Combining ballet dancing and emotional trauma isn’t a new concept in cinema with 1940s Best Picture nominee The Red Shoes treading a similar line. But Black Swan ramps its action up to eleven by portraying the downfall of an initially isolated character. Aronofsky’s manipulations of the cinematic medium are great with the use of mirrors and reflective surfaces in Black Swan being particularly impressive. It’s clear when a director has a certain vision for his film and Aronofsky certainly seems to have carried it off, especially in the final scenes which depict Nina’s downfall into madness. As somebody who’s a ballet novice I felt the end sequence that depicted the production of Swan Lake itself were magnificently choreographed and enhanced my understanding of earlier parts of the film. The film’s only win came in the Best Actress category with Natalie Portman being rewarded for her performance as the increasingly paranoid Nina. When I first saw the film I wasn’t too keen on Portman’s turn but upon this viewing I noticed intricacies in her portrayal of Nina that I hadn’t seen before. Portman deserves plaudits for simply appearing in every scene but more than that she took her character on a psychological journey that most actresses would’ve struggled with. I understood every element of Nina’s character with Portman excelling both as the sheltered dancer and the more uninhibited Black Swan.

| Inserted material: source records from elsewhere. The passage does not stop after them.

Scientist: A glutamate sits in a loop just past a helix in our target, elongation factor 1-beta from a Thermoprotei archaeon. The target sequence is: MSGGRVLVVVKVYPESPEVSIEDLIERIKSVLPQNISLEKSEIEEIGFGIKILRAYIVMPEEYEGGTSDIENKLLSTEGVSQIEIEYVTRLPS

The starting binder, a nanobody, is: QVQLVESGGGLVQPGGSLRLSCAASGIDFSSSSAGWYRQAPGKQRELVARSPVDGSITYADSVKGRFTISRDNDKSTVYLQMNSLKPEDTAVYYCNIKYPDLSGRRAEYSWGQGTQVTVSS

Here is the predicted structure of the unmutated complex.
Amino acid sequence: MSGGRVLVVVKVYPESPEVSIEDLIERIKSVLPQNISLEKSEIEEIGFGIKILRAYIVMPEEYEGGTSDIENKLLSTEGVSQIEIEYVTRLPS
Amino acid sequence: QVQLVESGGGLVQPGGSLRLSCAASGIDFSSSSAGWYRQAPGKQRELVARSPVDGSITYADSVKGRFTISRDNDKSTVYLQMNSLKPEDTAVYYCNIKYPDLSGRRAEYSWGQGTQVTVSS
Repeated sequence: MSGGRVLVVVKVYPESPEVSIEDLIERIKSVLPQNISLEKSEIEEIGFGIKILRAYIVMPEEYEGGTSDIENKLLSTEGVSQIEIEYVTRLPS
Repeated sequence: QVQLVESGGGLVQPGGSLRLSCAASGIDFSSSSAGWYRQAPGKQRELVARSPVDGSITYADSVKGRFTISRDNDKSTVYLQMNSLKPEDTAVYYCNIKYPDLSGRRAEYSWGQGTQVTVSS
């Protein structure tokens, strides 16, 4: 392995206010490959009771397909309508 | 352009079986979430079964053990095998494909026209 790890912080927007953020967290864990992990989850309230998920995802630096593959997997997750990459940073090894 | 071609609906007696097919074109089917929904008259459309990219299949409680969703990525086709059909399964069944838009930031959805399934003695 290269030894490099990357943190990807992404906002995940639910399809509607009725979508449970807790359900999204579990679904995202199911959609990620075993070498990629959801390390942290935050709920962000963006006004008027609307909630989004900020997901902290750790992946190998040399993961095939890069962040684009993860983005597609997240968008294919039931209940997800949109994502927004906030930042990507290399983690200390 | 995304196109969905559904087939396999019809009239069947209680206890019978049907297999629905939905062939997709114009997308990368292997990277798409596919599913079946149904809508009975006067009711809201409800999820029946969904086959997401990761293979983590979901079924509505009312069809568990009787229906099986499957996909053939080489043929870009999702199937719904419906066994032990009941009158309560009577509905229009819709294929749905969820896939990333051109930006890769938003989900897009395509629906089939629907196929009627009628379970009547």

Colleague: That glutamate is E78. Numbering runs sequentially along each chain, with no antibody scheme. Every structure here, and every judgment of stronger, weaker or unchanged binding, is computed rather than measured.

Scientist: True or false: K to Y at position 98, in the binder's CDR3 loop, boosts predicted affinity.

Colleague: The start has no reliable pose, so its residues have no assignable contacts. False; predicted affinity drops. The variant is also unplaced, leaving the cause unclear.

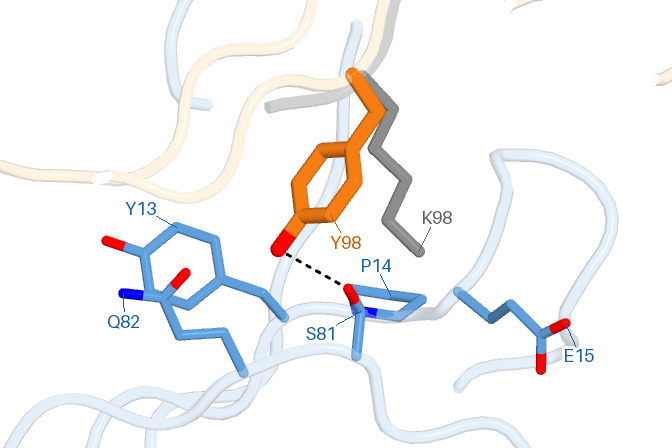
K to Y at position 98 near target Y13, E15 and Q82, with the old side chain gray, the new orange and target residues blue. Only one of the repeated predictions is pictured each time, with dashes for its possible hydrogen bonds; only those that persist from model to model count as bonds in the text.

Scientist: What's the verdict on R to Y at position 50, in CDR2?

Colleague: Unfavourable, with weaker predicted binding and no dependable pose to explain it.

There were other fine performances in Black Swan most notably from Mila Kunis, who kept the audience guessing about Lily’s motivations till the very end. I think Kunis put in a fabulous job especially seeing as she was playing two characters; the real version of Lily and the one that Nina had imagined in her head. Meanwhile, in only a few scenes, Barbara Hershey managed to turn Nina’s mother into possibly the biggest villain of the piece. Although at times it’s a bit too pleased with itself, I think Black Swan is a film you can enjoy immensely if you just go with it. Aronofsky is a director that I’ve always admired and I’m glad that Black Swan was the film that finally put him on the map. Black Swan can be described in a lot of ways but one thing you can definitely say is that it’s not your typical dance film.